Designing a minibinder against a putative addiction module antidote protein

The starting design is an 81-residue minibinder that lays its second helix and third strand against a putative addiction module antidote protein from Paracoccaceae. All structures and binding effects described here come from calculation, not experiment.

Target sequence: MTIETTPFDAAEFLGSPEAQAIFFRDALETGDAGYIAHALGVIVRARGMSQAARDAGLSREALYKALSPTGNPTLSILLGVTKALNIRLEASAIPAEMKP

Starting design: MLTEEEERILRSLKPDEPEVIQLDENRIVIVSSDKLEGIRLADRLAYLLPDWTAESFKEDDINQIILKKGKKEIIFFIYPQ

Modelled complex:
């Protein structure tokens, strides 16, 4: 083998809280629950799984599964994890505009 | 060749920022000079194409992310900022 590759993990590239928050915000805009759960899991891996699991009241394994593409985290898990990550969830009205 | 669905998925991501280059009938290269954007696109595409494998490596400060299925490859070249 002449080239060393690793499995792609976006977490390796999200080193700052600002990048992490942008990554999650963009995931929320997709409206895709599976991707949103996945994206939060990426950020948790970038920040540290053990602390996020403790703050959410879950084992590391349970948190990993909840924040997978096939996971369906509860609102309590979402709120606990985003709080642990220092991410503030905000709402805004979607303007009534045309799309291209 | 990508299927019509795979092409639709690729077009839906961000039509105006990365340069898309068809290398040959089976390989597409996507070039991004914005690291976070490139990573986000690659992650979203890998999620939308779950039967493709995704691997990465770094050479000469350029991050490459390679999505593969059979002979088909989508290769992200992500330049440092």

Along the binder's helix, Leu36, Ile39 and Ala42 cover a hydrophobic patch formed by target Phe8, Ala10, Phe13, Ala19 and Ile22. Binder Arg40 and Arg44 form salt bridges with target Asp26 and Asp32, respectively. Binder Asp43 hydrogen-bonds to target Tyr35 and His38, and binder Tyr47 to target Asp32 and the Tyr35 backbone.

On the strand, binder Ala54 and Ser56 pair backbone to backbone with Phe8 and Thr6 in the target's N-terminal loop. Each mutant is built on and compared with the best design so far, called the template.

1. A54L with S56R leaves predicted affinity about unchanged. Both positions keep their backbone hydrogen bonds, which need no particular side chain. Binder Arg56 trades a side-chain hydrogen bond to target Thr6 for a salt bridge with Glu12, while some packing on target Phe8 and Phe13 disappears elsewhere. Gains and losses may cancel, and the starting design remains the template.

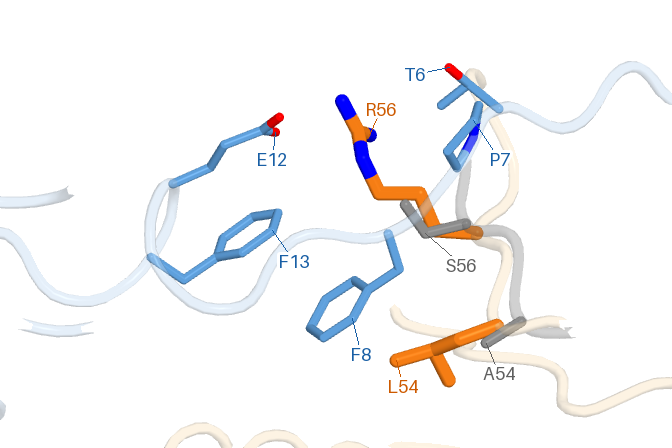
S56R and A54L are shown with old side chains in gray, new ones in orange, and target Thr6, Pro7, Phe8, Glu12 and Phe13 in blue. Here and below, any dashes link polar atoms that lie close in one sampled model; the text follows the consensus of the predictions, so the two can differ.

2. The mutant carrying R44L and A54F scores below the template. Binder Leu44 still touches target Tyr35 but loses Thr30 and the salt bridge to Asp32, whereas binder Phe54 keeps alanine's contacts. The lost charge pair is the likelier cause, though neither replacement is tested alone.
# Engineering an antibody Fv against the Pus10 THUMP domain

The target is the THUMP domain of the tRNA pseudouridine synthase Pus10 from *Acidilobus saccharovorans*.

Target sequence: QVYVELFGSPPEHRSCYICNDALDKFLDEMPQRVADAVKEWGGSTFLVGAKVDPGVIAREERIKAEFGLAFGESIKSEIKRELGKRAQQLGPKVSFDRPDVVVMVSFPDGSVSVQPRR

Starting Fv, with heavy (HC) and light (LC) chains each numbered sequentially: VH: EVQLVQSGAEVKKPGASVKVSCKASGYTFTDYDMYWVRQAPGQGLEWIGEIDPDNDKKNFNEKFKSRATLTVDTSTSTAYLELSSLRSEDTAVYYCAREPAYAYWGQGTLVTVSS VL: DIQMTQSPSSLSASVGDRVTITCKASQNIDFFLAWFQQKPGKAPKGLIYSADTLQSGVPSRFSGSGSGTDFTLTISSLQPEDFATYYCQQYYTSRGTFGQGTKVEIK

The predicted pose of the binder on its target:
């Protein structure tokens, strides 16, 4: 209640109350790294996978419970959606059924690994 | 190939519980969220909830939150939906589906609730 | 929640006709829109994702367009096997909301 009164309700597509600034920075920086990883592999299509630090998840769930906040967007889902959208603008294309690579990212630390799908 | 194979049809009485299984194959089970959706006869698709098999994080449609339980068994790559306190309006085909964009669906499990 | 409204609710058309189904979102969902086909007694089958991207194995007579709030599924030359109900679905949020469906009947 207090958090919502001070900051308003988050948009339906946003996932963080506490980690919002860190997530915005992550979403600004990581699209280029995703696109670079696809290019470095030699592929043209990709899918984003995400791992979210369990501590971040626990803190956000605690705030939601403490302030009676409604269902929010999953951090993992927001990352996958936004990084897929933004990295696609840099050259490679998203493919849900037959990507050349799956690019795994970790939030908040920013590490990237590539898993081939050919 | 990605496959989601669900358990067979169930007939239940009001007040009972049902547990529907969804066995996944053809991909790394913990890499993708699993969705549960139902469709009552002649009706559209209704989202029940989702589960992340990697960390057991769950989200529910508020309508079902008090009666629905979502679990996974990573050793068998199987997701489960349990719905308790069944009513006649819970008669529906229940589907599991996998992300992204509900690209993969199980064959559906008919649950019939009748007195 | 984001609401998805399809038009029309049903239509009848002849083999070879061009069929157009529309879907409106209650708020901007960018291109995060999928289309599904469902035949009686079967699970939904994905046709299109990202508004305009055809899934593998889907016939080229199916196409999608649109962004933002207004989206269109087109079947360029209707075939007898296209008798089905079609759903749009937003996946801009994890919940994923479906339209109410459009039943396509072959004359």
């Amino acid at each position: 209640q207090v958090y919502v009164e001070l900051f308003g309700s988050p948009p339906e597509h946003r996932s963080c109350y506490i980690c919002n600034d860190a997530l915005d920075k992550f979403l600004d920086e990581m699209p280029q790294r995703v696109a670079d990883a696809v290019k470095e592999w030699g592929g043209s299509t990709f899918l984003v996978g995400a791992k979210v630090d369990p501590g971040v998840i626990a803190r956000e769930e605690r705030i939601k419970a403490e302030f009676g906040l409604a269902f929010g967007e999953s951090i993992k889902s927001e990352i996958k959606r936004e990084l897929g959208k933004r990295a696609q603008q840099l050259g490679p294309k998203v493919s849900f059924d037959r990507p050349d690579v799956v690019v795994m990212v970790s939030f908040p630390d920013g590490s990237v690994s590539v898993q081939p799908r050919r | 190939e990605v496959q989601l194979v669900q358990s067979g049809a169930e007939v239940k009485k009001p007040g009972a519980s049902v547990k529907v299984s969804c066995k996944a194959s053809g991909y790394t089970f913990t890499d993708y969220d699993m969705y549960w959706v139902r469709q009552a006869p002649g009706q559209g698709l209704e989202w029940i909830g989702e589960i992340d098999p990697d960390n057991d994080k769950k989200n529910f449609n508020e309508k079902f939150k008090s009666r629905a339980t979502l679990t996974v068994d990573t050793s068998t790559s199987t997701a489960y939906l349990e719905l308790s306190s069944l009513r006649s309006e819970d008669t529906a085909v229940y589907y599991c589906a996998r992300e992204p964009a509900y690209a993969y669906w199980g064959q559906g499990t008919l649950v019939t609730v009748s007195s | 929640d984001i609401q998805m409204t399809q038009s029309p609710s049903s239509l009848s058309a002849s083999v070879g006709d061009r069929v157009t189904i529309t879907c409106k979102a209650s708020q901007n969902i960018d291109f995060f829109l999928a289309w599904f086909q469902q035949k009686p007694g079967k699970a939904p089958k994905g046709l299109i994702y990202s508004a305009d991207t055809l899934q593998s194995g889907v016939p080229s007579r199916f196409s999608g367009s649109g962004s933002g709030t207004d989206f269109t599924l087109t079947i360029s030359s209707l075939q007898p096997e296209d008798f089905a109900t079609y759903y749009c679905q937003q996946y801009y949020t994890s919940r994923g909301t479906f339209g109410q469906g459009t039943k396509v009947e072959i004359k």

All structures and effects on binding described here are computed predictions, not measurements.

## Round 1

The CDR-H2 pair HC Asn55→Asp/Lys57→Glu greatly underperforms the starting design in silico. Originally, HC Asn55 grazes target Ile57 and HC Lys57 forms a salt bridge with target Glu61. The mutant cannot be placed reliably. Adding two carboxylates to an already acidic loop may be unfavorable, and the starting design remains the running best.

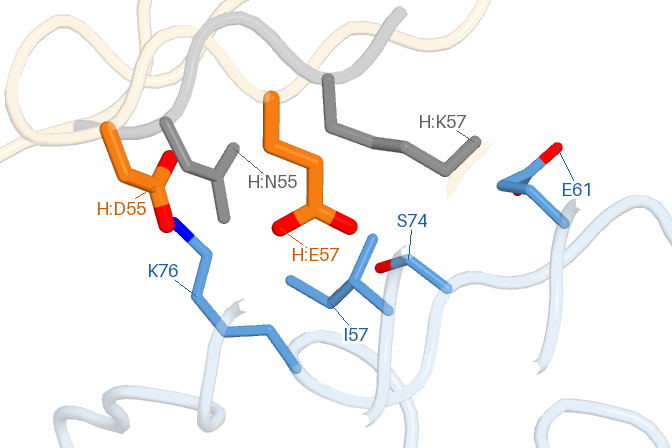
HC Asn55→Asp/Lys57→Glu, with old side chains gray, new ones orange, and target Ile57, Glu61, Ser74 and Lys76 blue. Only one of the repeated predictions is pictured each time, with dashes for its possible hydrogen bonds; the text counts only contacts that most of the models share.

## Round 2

◆ Problem to solve ◆
Each line of the entries that contains the word "sequence" should be listed.

◆ Answer for this exercise ◆
Target sequence: MTIETTPFDAAEFLGSPEAQAIFFRDALETGDAGYIAHALGVIVRARGMSQAARDAGLSREALYKALSPTGNPTLSILLGVTKALNIRLEASAIPAEMKP
Target sequence: QVYVELFGSPPEHRSCYICNDALDKFLDEMPQRVADAVKEWGGSTFLVGAKVDPGVIAREERIKAEFGLAFGESIKSEIKRELGKRAQQLGPKVSFDRPDVVVMVSFPDGSVSVQPRR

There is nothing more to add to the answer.